Nach der Erhöhung des Mindestlohns und der Minijob-Reform (s.o.) bereitete die Politik im Frühjahr2022 eine Reform der Midijobs vor. Die wesentlichen Inhalte waren: Die Obergrenze der Midijobs soll von 1.300 Euro auf 1.600 Euro angehoben werden. Des Weiteren sollen Arbeitgeber für Beschäftigte im Midijob-Bereich anstelle der bisher üblichen 20% künftig bis zu 28% Sozialabgaben zu tragen haben. Dies hätte eine Abkehr der paritätischen Finanzierung der Sozialversicherungsbeiträge zur Folge: Die Sozialversicherungsbeiträge sollen im Midijob-Bereich künftig allein vom Arbeitgeber übernommen werden. Der Zentralverband war überzeugt, dass das Bäckerhandwerk durch die geplante Erhöhung der Sozialversicherungsbeiträge stark belastetet werden würde, denn in den Bäckereien sind sehr viele Teilzeitkräfte im neuen Midijob-Bereich beschäftigt. Der Zentralverband bat daher die Bundesvereinigung der Deutschen Arbeitgeberverbände (BDA), den Zentralverband des Deutschen Handwerks (ZDH) und ausgewählte Bundestagsabgeordnete, gegen die geplanten Änderungen zu intervenieren. Die Kritik war, dass die Lohnzusatzkosten erheblich verteuert würden. Dies käme einer neuen Strafabgabe gegen Teilzeitarbeit“ und einem Bruch mit der Tradition der Sozialversicherung gleich, bei der Beiträge je zur Hälfte von Arbeitgeber und Arbeitnehmer getragen werden.

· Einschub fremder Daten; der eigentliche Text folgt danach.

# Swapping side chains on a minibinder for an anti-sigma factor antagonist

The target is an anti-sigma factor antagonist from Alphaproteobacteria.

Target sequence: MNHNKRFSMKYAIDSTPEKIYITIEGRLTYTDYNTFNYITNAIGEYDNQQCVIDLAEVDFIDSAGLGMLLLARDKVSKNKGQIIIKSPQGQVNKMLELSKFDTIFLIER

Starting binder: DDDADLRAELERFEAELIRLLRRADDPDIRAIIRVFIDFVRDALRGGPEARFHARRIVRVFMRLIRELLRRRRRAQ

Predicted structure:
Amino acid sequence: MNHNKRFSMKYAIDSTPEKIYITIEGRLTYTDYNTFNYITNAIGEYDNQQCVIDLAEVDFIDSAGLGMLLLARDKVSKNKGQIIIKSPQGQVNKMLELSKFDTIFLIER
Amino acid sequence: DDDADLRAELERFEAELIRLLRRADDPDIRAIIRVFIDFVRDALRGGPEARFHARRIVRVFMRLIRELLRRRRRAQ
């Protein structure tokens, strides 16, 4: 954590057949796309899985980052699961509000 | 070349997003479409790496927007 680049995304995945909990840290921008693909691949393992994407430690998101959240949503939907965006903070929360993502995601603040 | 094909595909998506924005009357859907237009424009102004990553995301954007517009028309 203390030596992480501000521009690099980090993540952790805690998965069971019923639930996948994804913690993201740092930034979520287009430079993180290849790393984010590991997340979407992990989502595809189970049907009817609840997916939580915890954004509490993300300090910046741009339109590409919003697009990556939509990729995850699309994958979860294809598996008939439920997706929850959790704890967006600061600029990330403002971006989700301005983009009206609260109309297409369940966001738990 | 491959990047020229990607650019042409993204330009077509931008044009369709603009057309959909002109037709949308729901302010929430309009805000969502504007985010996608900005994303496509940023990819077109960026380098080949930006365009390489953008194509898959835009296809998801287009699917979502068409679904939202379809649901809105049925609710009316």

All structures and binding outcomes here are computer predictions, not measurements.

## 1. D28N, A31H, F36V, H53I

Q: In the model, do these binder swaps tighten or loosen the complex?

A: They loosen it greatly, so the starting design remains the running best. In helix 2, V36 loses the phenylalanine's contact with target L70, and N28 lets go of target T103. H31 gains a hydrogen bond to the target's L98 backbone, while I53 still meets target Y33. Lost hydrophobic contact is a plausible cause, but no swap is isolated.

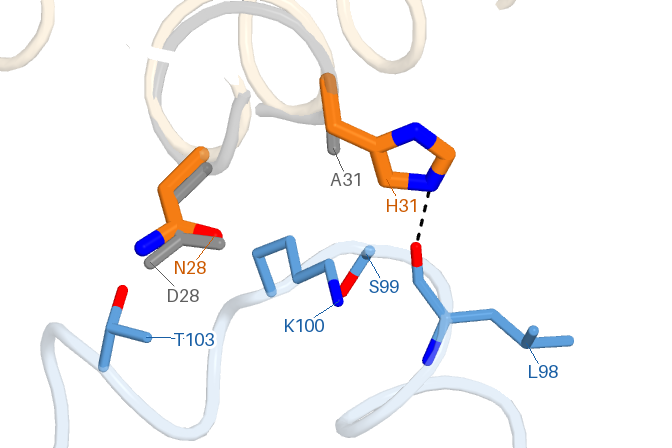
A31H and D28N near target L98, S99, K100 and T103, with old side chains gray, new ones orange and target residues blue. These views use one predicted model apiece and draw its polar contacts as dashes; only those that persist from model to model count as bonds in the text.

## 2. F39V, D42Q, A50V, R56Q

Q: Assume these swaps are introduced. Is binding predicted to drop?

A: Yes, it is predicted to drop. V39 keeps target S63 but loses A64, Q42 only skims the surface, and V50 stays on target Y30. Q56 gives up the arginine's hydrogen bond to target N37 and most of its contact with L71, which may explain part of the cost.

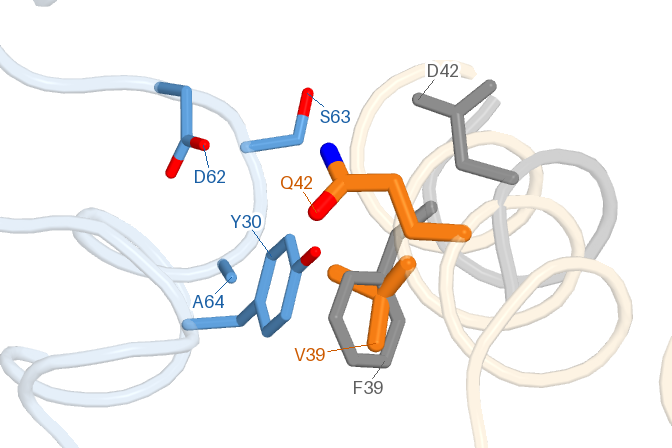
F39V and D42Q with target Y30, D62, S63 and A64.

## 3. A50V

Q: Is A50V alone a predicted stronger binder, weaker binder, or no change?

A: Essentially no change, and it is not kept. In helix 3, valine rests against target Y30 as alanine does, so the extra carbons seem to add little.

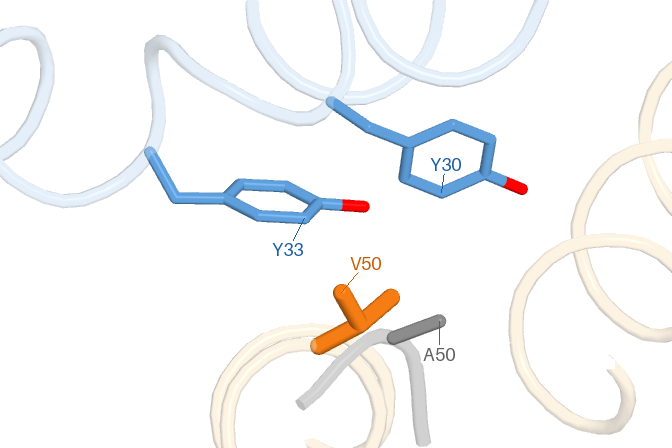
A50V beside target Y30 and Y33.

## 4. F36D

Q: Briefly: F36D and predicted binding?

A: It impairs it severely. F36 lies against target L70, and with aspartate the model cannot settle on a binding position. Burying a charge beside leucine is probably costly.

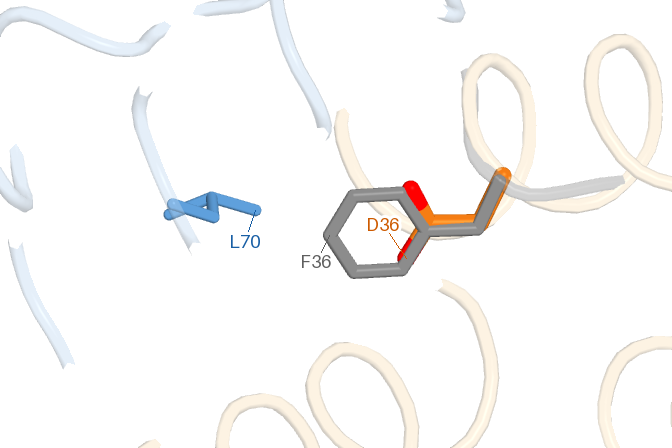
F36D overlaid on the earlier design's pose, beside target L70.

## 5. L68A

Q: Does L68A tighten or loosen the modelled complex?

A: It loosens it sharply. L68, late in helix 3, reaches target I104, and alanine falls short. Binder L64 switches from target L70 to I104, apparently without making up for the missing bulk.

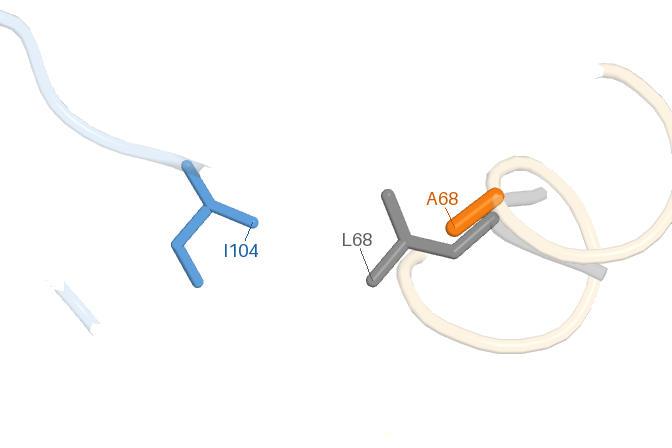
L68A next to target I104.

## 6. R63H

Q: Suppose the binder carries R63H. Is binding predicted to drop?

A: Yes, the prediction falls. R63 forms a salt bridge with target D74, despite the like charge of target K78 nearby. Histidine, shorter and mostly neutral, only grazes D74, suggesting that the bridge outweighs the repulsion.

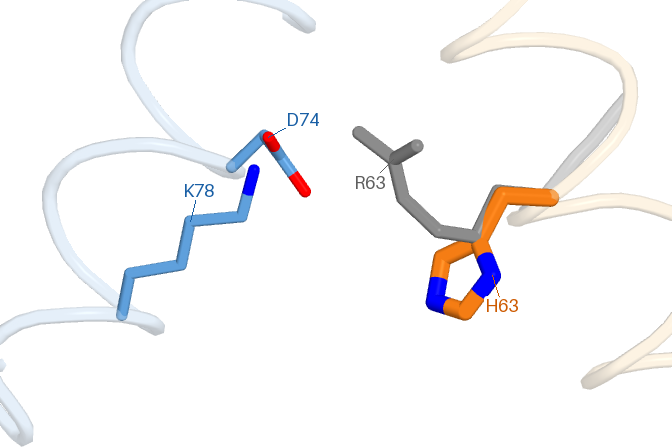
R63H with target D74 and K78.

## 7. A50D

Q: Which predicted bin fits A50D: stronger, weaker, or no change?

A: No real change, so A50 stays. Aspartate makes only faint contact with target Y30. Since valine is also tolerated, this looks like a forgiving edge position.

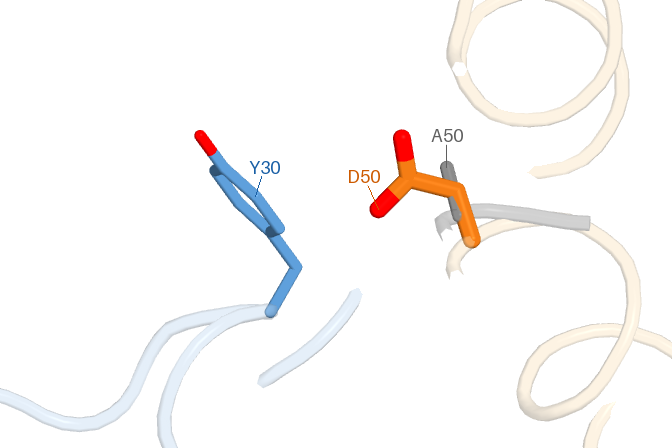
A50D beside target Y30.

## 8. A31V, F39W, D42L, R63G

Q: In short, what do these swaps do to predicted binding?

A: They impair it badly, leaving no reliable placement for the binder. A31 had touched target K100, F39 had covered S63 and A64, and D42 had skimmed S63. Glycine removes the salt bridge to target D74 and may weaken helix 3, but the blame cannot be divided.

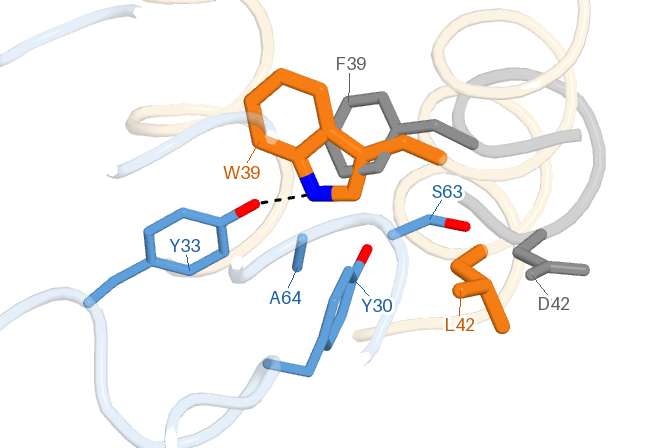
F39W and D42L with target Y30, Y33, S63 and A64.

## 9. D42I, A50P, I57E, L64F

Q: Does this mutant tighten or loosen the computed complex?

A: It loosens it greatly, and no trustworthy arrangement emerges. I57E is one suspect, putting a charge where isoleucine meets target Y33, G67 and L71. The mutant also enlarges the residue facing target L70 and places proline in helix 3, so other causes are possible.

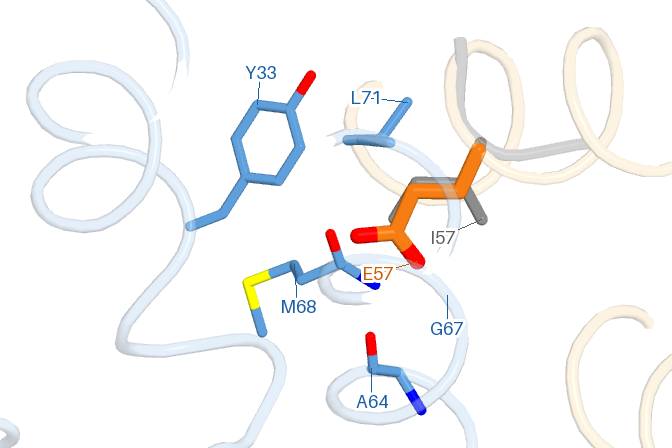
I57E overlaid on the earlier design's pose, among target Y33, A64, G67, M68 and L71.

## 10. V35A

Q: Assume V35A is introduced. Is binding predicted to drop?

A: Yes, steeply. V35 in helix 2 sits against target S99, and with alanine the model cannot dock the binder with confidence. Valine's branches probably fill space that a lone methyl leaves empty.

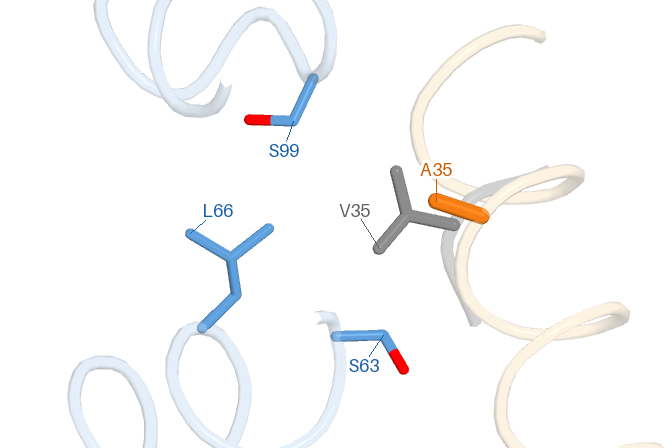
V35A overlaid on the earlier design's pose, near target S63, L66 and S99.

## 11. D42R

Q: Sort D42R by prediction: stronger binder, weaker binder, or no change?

Der Einsatz des Zentralverbandes und anderer Wirtschaftsverbände war bei diesem Vorhaben jedoch nicht erfolgreich. Die oben genannten Punkte wurden von der Ampelkoalition eins zu eins beschlossen.

Änderung des Arbeitszeitgesetzes (ArbZG)

Der Zentralverband setzt sich seit längerem dafür ein, dass die Höchstarbeitszeit bei der Herstellung von Backwaren an Sonn– und Feiertagen ausgeweitet wird. Eine entsprechende Forderung wurde vom Zentralverband an die etablierten Parteien und ausgewählte Politiker herangetragen. Es konnte ein Teilerfolg verbucht werden: Der Koalitionsvertrag „Mehr Fortschritt wagen“ der Ampelkoalition sieht vor, dass die tägliche Höchstarbeitszeit verlängert werden kann – allerdings nur per Tarifvertrag. Eine entsprechende Gesetzesänderung ist vom BMAS noch im Jahr2022 geplant. Die Gewerkschaft Nahrung-Genuss-Gaststätten (NGG) kündigte allerdings bereits öffentlich an: „Solche Tarifverträge wird die NGG nicht abschließen.